Only one span is wanted from the lines below: from the one with "H:E103 in CDR-H3" up to and including the one with "## 10. H:G106->P". Copy it exactly, without images.

** Dataset records follows **

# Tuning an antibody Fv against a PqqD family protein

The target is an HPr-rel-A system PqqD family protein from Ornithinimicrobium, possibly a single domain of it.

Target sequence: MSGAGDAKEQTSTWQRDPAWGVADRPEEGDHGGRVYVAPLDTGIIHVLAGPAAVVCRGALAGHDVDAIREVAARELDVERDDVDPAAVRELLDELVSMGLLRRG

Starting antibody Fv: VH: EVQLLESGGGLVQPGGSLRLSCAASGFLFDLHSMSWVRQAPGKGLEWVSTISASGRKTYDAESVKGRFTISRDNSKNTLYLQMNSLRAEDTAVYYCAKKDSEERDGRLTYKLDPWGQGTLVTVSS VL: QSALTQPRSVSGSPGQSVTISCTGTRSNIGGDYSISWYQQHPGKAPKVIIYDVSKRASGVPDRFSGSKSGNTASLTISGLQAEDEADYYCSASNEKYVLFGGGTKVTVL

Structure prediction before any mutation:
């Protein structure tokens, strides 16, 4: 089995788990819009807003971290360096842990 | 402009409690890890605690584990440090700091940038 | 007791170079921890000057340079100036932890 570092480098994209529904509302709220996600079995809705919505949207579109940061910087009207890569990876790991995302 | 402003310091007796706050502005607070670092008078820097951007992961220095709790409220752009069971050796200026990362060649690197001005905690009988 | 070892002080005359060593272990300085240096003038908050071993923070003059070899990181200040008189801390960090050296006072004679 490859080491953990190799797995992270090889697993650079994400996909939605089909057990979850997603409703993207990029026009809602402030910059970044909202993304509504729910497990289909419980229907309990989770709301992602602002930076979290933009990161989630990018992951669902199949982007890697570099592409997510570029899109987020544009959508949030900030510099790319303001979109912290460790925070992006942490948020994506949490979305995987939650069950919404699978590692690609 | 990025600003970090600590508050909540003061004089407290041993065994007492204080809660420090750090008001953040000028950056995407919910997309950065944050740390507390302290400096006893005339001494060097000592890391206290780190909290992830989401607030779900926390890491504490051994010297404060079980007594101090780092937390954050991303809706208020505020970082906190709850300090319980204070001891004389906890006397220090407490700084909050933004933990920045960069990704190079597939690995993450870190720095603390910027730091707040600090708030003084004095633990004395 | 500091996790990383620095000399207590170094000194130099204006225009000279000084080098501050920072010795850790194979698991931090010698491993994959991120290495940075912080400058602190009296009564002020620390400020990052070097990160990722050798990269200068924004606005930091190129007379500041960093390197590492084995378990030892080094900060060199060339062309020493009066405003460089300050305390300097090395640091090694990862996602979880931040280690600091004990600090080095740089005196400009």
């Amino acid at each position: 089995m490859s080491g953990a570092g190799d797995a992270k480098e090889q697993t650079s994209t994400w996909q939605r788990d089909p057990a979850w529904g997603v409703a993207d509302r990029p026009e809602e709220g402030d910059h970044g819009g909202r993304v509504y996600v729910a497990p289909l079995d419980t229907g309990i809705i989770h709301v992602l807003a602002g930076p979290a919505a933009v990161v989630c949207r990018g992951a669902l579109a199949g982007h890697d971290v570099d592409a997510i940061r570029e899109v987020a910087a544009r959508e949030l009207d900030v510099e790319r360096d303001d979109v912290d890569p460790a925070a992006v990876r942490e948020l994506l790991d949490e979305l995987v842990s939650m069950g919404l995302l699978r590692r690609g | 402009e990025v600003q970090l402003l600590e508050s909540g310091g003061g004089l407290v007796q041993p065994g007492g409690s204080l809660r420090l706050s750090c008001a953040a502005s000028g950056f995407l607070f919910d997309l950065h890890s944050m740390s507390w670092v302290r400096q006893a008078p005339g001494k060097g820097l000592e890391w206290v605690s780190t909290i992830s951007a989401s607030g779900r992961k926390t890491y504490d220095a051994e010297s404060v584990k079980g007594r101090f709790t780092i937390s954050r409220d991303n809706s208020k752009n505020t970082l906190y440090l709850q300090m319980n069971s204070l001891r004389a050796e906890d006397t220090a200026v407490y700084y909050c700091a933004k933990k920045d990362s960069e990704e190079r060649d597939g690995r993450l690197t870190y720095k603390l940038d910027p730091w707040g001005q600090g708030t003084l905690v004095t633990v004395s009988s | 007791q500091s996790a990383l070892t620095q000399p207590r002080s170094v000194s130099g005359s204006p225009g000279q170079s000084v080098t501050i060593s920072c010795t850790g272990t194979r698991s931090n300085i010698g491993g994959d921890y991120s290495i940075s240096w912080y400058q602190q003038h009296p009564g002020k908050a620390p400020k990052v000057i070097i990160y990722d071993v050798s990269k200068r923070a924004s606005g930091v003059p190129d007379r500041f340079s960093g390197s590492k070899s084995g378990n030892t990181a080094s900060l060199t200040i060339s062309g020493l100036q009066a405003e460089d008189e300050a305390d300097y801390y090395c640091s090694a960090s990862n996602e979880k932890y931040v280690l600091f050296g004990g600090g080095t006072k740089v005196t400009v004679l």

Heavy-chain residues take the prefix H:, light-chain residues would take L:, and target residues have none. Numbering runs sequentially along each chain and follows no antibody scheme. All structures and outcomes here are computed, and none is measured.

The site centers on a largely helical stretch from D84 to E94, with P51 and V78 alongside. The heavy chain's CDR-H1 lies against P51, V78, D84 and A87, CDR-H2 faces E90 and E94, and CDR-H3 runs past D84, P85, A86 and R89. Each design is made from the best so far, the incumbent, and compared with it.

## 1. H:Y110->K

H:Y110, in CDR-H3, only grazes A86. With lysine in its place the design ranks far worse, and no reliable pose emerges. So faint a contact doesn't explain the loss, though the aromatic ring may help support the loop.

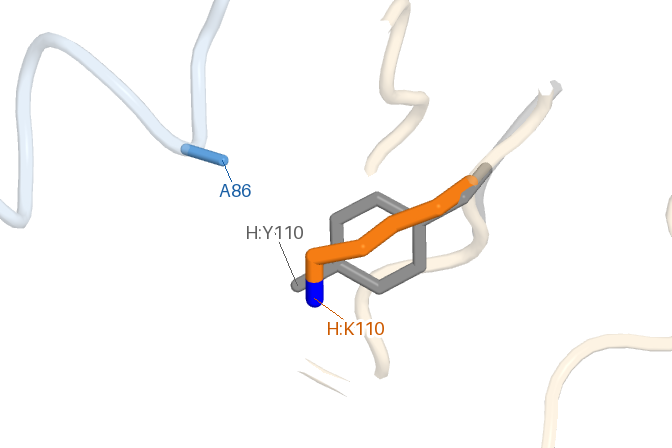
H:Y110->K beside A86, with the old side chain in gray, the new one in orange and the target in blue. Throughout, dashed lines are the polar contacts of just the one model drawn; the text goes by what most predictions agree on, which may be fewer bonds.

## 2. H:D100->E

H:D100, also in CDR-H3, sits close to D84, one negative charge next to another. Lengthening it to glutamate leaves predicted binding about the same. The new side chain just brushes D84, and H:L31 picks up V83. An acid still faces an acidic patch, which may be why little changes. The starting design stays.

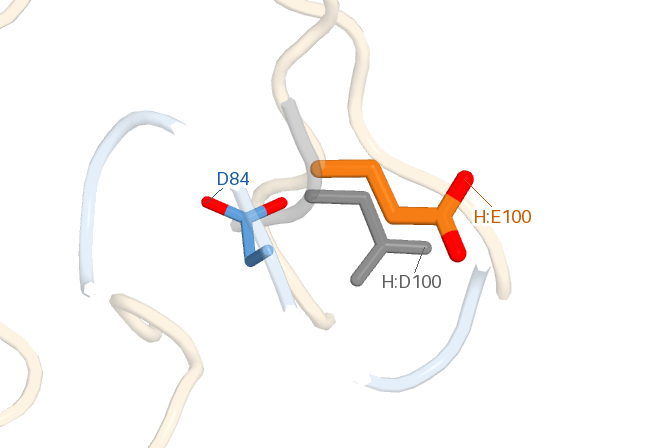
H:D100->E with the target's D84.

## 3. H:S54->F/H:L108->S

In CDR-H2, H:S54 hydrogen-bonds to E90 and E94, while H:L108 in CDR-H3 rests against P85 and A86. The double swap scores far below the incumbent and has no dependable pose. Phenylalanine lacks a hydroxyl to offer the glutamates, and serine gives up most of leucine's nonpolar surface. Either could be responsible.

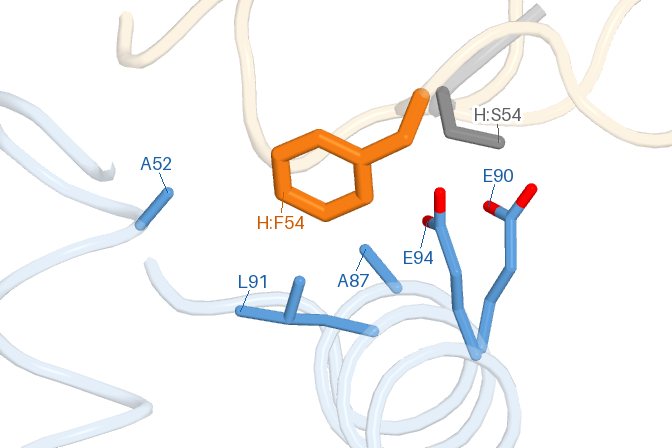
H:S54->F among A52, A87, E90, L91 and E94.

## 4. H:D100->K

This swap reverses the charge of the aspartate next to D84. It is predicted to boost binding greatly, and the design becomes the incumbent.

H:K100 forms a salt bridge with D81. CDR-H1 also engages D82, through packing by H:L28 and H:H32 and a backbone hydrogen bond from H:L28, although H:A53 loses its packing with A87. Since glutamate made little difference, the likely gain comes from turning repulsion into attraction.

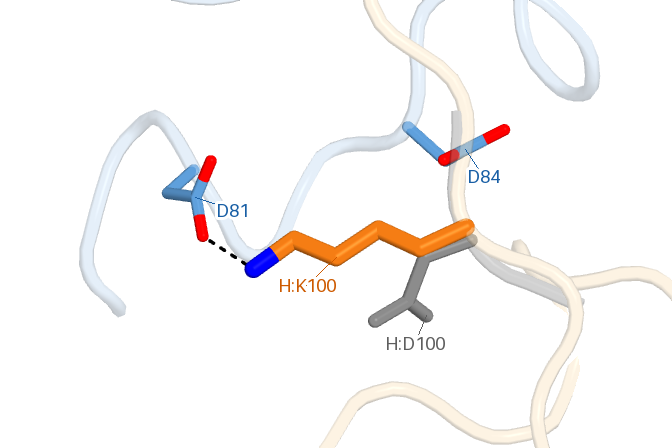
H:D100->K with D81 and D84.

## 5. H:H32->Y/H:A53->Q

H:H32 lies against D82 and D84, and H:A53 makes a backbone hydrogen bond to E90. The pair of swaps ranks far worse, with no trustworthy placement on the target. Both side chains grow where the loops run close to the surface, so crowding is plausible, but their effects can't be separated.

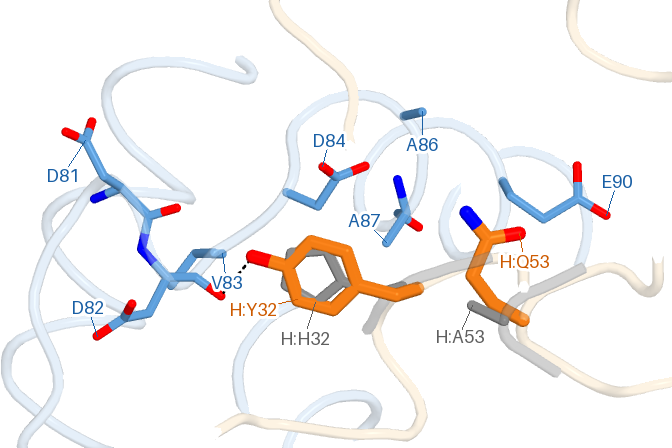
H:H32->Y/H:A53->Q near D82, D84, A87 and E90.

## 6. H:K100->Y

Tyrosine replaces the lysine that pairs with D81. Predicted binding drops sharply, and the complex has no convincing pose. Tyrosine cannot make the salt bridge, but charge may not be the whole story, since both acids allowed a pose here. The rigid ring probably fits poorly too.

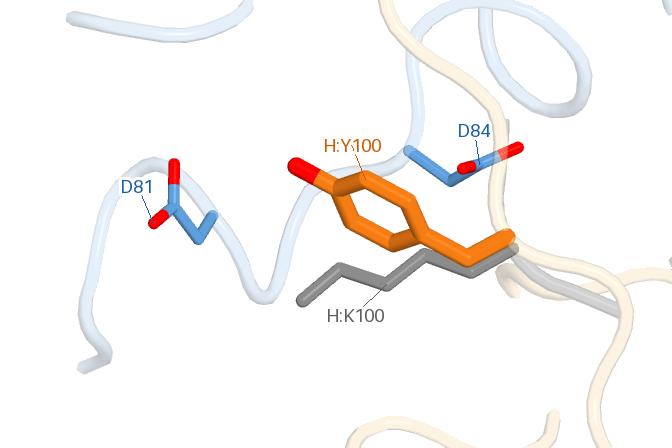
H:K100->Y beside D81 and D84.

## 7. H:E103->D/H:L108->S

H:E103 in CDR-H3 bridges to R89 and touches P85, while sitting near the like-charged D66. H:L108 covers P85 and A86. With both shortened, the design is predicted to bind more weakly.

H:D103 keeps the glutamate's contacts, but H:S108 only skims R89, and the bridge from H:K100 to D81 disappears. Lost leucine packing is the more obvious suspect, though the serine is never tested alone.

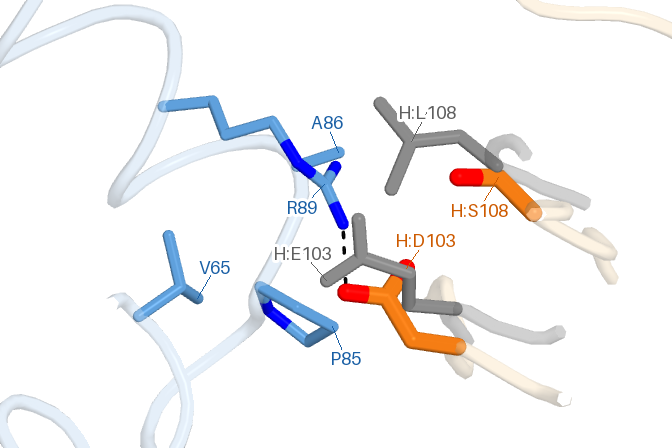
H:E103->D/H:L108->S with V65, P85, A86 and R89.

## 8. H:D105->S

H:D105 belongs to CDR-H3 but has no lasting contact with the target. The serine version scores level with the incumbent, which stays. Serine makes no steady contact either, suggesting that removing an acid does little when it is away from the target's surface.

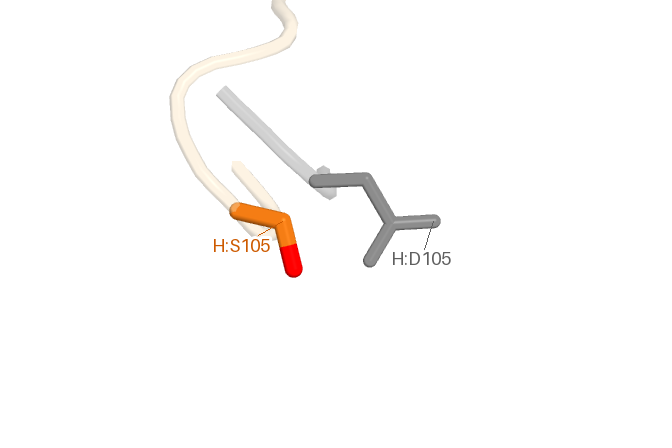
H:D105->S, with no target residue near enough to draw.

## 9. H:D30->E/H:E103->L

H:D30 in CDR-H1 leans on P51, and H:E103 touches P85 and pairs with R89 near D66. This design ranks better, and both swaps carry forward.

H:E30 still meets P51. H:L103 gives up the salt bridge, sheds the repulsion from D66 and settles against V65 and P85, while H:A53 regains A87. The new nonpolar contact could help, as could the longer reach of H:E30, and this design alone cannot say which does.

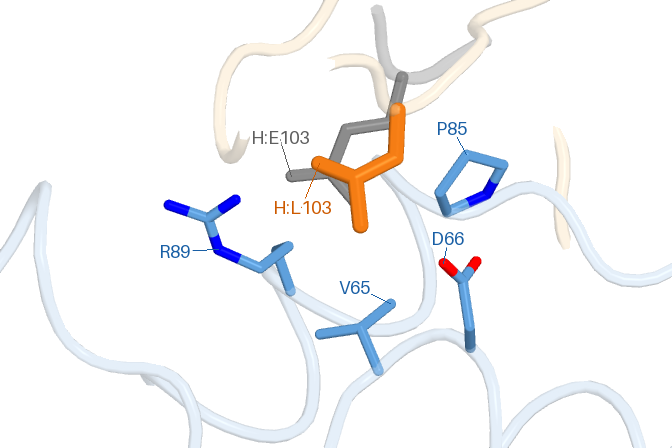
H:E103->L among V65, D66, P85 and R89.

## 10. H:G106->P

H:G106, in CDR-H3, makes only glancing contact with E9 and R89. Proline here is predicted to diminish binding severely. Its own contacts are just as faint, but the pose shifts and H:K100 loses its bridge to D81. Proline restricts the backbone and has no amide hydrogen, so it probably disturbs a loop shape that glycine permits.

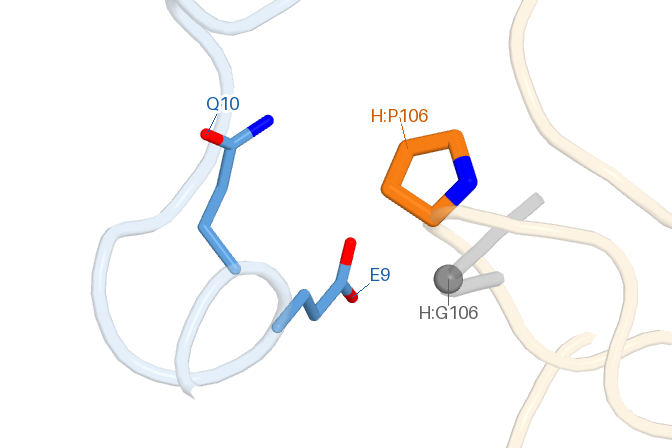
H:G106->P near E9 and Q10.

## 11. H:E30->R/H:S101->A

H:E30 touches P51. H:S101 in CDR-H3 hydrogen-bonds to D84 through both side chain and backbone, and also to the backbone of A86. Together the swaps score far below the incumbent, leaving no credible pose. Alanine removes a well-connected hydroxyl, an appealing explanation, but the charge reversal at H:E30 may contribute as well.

** End of Dataset records **

• [Result for this task]:
H:E103 in CDR-H3 bridges to R89 and touches P85, while sitting near the like-charged D66. H:L108 covers P85 and A86. With both shortened, the design is predicted to bind more weakly.

H:D103 keeps the glutamate's contacts, but H:S108 only skims R89, and the bridge from H:K100 to D81 disappears. Lost leucine packing is the more obvious suspect, though the serine is never tested alone.

H:E103->D/H:L108->S with V65, P85, A86 and R89.

## 8. H:D105->S

H:D105 belongs to CDR-H3 but has no lasting contact with the target. The serine version scores level with the incumbent, which stays. Serine makes no steady contact either, suggesting that removing an acid does little when it is away from the target's surface.

H:D105->S, with no target residue near enough to draw.

## 9. H:D30->E/H:E103->L

H:D30 in CDR-H1 leans on P51, and H:E103 touches P85 and pairs with R89 near D66. This design ranks better, and both swaps carry forward.

H:E30 still meets P51. H:L103 gives up the salt bridge, sheds the repulsion from D66 and settles against V65 and P85, while H:A53 regains A87. The new nonpolar contact could help, as could the longer reach of H:E30, and this design alone cannot say which does.

H:E103->L among V65, D66, P85 and R89.

## 10. H:G106->P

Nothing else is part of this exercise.